Americans are mostly afraid of walking alone at night and being a victim of identity theft according to a new study. The old staple of public speaking is in the top five too.

Now, I certainly have a few personal fears. Walking alone at night isn’t too high on the list although I don’t usually walk alone at night unless it’s into the woods to go for an early morning deer hunt. I’m not sure if I should be afraid of that, but I’ve done it so many times that it’s become kind of calming.

Anyway, while reading that post on fears it got me thinking about the things I do fear and one of the items on my list would be going through difficult times with the business. There is a fear that comes up occasionally that has me thinking about what would happen if I woke up one day and all the clients had emails in my inbox saying they didn’t need the service anymore.

I’ve seen it happen with businesses before. They get that call from a big client that has decided to move on for whatever reason. Then the business is left to try to recover, but in a few cases the best decision is to shut down and find something else to do.

But with this fear I’ve tried to figure out ways to kind of use it to my advantage. I think the fear will always be there, but I’ve learned how to deal with it and how to use it to hopefully make the business better.

1. More Clients // Less Risk

One of the things I’ve tried to do with GBW is to get a lot of clients. I figure if we have a lot of clients then it will be harder for them all to leave at the same time.

2. Growing Slowly

I read Great By Choice and one of the interesting points was how Southwest Airlines kind of grew slow on purpose. They had demand to fly to many airports, but did methodically only going to a few each year. The company made sure they were ready to expand before just expanding for expanding’s sake.

I liked that lesson and with GBW we have taken the same approach. We add many clients that are all pretty similar instead of adding big clients and taking on that risk. This way I figure we can grow slow and if bad things happen we’ll at least die slow and leave time to figure out a new strategy.

But if you’re growing slow you’re also not likely putting your business under cost stresses.

3. Checking Company Morals

I think every company is always at risk for somebody saying something or doing something that makes the company look back. I’m trying to do the best I can to make sure the right people are working for GBW including myself.

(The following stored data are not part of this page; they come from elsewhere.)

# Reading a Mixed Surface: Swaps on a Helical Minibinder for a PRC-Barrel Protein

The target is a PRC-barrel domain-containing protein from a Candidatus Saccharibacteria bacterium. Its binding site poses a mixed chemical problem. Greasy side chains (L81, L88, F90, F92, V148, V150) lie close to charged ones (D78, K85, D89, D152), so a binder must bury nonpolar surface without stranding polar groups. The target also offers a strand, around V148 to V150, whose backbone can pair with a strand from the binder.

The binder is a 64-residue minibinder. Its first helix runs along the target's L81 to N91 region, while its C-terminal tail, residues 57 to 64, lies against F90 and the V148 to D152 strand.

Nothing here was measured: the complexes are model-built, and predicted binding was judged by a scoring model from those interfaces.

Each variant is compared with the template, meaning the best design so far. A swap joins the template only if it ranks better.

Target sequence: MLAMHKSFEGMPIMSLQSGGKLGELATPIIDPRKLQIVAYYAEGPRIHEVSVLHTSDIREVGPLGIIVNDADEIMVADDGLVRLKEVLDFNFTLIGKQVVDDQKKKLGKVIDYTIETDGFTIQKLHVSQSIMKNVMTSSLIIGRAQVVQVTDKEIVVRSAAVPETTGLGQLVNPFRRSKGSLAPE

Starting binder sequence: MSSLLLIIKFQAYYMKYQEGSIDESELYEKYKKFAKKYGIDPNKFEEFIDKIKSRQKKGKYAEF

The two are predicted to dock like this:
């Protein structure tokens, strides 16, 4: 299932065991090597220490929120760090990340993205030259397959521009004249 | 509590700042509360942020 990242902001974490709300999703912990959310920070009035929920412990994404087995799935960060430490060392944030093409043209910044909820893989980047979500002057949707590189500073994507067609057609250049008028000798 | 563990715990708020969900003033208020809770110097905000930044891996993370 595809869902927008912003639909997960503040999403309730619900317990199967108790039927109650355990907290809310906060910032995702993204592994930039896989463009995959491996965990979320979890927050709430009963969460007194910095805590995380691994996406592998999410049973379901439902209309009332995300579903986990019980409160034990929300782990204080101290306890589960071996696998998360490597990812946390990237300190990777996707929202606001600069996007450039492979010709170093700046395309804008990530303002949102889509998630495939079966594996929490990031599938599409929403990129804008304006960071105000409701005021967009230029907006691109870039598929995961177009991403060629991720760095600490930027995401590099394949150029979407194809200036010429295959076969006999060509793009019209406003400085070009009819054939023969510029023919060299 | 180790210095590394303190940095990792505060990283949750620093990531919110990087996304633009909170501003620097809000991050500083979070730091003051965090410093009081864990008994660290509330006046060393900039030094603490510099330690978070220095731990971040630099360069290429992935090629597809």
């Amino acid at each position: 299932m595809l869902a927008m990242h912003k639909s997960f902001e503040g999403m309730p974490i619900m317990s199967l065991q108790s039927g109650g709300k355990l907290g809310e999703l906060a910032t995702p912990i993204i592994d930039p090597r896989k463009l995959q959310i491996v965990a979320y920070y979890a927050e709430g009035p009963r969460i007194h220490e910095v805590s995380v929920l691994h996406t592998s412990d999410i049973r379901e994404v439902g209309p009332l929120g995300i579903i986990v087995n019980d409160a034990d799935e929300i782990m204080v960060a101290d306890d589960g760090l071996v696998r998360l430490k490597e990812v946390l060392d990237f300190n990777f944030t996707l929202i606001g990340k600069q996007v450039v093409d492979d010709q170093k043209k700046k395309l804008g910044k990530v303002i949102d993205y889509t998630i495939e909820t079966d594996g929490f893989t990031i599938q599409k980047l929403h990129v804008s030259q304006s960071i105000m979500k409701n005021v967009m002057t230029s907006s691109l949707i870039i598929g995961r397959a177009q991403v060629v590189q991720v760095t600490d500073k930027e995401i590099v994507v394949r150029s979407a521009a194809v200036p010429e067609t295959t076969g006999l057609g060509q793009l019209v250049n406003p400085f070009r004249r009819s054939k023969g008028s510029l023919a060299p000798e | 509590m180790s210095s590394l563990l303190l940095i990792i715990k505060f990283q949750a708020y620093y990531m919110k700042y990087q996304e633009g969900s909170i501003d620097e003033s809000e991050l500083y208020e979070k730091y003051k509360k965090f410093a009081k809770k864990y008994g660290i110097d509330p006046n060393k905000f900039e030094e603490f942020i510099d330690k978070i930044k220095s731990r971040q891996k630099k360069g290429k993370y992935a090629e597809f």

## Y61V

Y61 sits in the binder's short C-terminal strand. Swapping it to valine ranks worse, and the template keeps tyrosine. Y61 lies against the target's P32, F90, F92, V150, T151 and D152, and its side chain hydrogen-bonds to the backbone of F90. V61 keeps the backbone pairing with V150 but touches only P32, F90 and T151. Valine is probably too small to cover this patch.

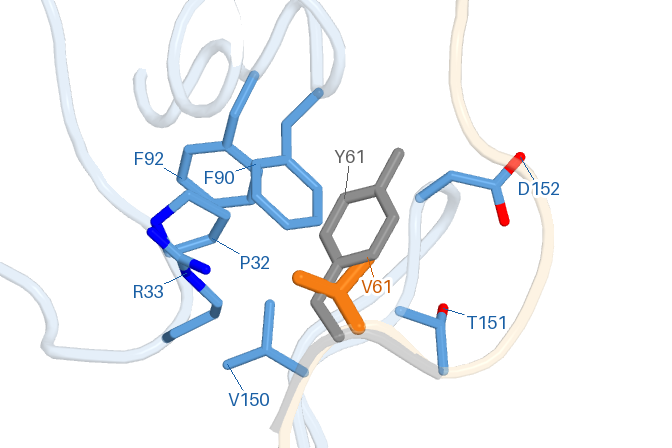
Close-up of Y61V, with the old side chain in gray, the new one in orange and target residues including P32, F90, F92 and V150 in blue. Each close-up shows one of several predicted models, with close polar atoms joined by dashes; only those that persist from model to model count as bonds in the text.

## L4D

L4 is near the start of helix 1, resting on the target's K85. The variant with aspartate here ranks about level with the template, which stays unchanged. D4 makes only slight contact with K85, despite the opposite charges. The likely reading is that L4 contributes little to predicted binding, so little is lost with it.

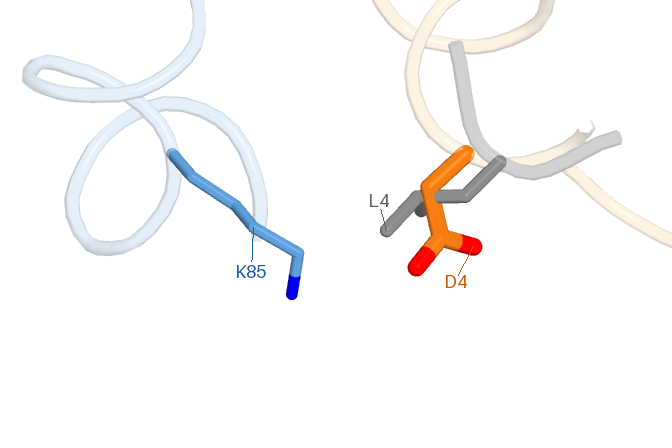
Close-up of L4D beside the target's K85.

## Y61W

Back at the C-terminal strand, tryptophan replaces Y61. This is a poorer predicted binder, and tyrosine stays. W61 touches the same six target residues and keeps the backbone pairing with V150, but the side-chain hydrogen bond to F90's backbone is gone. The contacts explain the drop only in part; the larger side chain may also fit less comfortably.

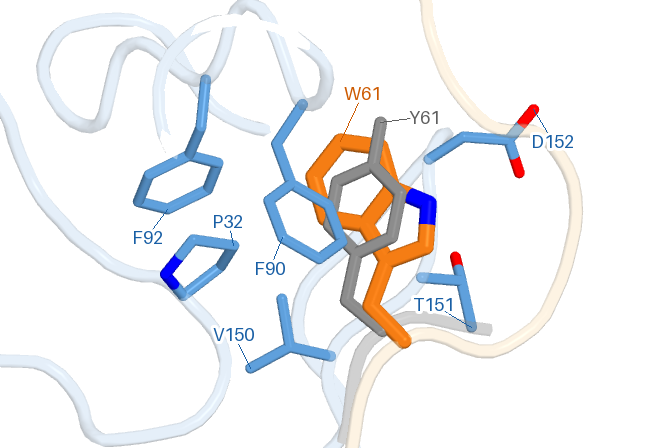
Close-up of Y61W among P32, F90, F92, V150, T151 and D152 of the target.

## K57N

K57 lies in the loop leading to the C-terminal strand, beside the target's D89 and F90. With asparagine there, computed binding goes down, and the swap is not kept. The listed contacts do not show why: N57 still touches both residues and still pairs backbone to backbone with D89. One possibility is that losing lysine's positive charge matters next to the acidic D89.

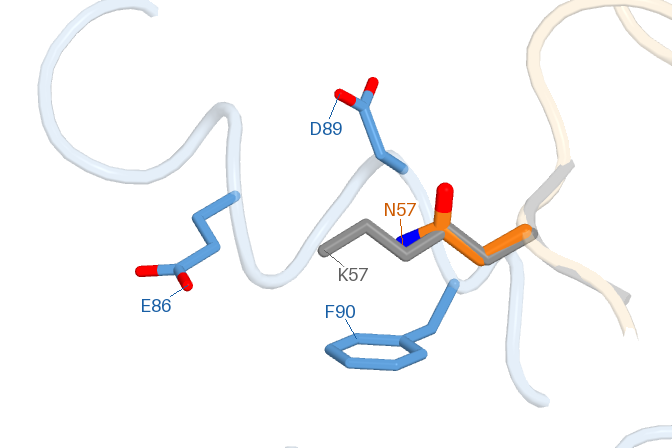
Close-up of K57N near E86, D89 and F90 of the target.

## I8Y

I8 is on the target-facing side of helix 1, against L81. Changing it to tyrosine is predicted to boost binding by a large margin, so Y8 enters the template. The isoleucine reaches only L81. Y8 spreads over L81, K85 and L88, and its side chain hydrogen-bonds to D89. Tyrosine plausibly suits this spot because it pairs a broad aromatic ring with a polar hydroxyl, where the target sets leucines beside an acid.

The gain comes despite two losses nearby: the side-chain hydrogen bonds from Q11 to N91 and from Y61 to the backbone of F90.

4. Always Thinking Of New Ideas

I’ve started to think about new business ideas nearly every day. I set aside time to think about ways to improve things or to find problems people and businesses have that could be solved.

I’m focused on GBW so I likely won’t follow just about all the ideas, but I feel a little comfort knowing that if something does happen to GBW that I can go to this idea vault and hopefully find at least one idea out of hundreds or even thousands to do going forward.

5. Making Slow Decisions

There are times when you need to make quick decisions, but I’ve had the best luck with most things in life by taking a step back, taking a breather and thinking about things as rationally as possible. When I react fast, bad things usually happen.

Bad things will happen in business, but how you react will go a long way to determining how bad things go and how long they’ll be bad before you start working your way back up.

Final Thought

There are lots of things to fear in life. I don’t know if it’s possible to get rid of all fears, but I think it’s at least possible to minimize their effect. And I think you can use fear to your advantage.

Back to the study – it’s interesting that people that have the greatest fears tend to watch a lot of TV. I think I need to put the remote down.